Professors perceive a misalignment between the grades they assign and the quality of student work. New faculty are surprised by how lenient Harvard's grading is; longtime faculty are struck by how much it has changed.
— Amanda Claybaugh, dean of undergraduate education
Harvard's grading system no longer informs students what they need to improve, and students believe grades should reflect the effort they put in rather than the quality of their work.
— Amanda Claybaugh, in an interview with the Boston Globe
The Hearth Conversation Another angle on the story
Inventor

Why did Harvard wait until 2005 was already in the rearview mirror to act on something that's been happening for twenty years?

Model

The inflation was gradual enough that it didn't feel like a crisis until it became undeniable. By 2025, when 60 percent of grades were A's, the faculty could no longer pretend the system was working. That's when the Office of Undergraduate Education decided to measure it, publish it, and force a vote.

Inventor

The pandemic seems to have accelerated things. Why would remote learning make professors more generous with grades?

Model

There's a theory that when teaching moved online, faculty felt less certain about what they were seeing.

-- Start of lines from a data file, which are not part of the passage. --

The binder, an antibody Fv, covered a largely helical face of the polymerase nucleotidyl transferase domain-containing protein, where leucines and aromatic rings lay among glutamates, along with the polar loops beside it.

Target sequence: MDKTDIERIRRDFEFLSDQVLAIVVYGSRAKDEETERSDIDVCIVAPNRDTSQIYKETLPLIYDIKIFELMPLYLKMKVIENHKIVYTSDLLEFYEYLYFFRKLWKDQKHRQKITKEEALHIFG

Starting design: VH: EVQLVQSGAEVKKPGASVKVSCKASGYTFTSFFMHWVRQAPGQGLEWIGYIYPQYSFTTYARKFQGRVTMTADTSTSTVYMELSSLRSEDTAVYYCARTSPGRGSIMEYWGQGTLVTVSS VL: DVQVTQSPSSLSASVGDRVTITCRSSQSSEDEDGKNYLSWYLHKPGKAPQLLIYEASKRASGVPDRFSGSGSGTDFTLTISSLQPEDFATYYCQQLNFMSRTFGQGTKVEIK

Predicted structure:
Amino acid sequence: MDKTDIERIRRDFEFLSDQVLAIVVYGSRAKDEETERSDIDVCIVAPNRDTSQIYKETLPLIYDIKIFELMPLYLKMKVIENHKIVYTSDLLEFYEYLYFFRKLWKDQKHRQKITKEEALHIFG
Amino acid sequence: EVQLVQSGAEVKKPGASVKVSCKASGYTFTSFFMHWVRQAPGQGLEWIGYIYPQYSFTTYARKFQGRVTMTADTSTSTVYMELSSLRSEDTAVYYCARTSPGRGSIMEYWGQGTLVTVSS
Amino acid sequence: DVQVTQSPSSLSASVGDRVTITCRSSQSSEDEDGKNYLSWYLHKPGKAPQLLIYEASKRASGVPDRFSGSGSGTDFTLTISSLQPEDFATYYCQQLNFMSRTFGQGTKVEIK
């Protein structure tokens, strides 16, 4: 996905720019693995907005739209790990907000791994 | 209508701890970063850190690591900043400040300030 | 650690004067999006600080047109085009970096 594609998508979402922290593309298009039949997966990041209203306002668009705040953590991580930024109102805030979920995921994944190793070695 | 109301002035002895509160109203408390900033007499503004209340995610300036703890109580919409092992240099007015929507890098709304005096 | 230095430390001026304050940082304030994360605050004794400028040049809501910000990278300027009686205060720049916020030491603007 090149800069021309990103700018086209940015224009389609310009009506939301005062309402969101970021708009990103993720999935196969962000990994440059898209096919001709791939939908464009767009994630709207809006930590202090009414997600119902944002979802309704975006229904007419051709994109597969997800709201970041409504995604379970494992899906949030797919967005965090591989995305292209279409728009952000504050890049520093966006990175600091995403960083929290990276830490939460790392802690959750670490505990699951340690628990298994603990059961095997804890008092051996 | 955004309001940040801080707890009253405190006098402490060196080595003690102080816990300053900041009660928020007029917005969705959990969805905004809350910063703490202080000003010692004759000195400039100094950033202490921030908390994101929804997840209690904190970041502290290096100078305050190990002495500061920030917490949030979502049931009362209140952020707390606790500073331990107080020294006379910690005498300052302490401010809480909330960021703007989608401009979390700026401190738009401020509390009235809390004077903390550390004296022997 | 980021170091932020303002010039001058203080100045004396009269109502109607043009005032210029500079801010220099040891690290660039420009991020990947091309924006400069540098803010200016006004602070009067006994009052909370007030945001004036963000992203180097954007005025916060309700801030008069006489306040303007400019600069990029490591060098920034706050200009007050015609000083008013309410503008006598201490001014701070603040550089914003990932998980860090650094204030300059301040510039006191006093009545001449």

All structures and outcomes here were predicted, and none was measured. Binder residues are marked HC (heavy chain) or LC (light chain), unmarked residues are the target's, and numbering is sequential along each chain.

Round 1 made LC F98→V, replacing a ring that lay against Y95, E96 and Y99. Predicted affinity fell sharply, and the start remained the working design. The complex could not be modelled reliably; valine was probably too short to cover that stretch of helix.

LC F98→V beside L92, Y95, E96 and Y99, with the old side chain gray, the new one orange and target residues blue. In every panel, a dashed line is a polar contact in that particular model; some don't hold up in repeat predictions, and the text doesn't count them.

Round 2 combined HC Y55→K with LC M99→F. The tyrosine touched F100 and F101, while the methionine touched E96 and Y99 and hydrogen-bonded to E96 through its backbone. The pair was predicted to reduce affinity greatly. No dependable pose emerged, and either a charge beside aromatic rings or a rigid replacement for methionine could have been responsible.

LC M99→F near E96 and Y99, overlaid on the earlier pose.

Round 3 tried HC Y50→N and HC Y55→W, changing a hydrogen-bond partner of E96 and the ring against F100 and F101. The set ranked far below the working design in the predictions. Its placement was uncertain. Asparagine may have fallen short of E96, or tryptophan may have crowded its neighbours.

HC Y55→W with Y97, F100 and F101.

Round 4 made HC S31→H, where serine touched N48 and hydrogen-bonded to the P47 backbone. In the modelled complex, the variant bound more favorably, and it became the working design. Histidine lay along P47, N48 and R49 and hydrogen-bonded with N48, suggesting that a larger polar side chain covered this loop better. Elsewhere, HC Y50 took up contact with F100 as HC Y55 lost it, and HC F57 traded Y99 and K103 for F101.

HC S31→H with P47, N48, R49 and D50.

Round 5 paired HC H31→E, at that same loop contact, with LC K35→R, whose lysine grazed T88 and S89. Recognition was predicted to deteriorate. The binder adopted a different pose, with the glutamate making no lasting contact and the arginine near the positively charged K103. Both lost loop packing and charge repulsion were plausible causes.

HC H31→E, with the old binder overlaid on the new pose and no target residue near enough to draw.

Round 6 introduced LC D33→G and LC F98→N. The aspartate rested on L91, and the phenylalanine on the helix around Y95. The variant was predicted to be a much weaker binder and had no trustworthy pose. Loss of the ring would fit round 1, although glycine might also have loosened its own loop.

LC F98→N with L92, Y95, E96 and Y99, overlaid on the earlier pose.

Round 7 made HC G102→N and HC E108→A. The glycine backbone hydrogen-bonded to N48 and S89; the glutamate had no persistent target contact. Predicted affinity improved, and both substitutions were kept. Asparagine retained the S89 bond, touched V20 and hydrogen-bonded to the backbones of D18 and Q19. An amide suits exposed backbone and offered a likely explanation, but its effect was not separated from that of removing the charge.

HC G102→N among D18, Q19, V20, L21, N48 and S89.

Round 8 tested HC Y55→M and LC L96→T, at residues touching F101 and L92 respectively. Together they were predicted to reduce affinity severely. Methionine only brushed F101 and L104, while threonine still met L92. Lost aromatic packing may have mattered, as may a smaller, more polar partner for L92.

It's harder to gauge a student's actual understanding through a screen. Some professors may have defaulted to being lenient rather than risk being unfair. The pandemic created a moment of disruption where old standards got loosened, and they never fully tightened again.

Inventor

Princeton tried this and backed down. What makes Harvard think it will stick?

Model

That's the real question. Princeton's committee found that lower grades created anxiety and hurt students' prospects for graduate fellowships. Harvard is betting that a transparent, faculty-wide policy will be harder to reverse than Princeton's informal guidelines were. But if students start reporting higher stress or if Harvard grads start losing out on opportunities, the pressure to relent will be enormous.

Inventor

Does a 20 percent cap actually solve the problem, or does it just move the problem around?

Model

It solves the signal problem—an A will mean something again. But it doesn't solve the underlying question of what grades are for. If students still believe grades should reflect effort, and professors still feel pressure to reward engagement, the cap just forces a different kind of negotiation. The real issue is that Harvard and its students have different ideas about what a grade means.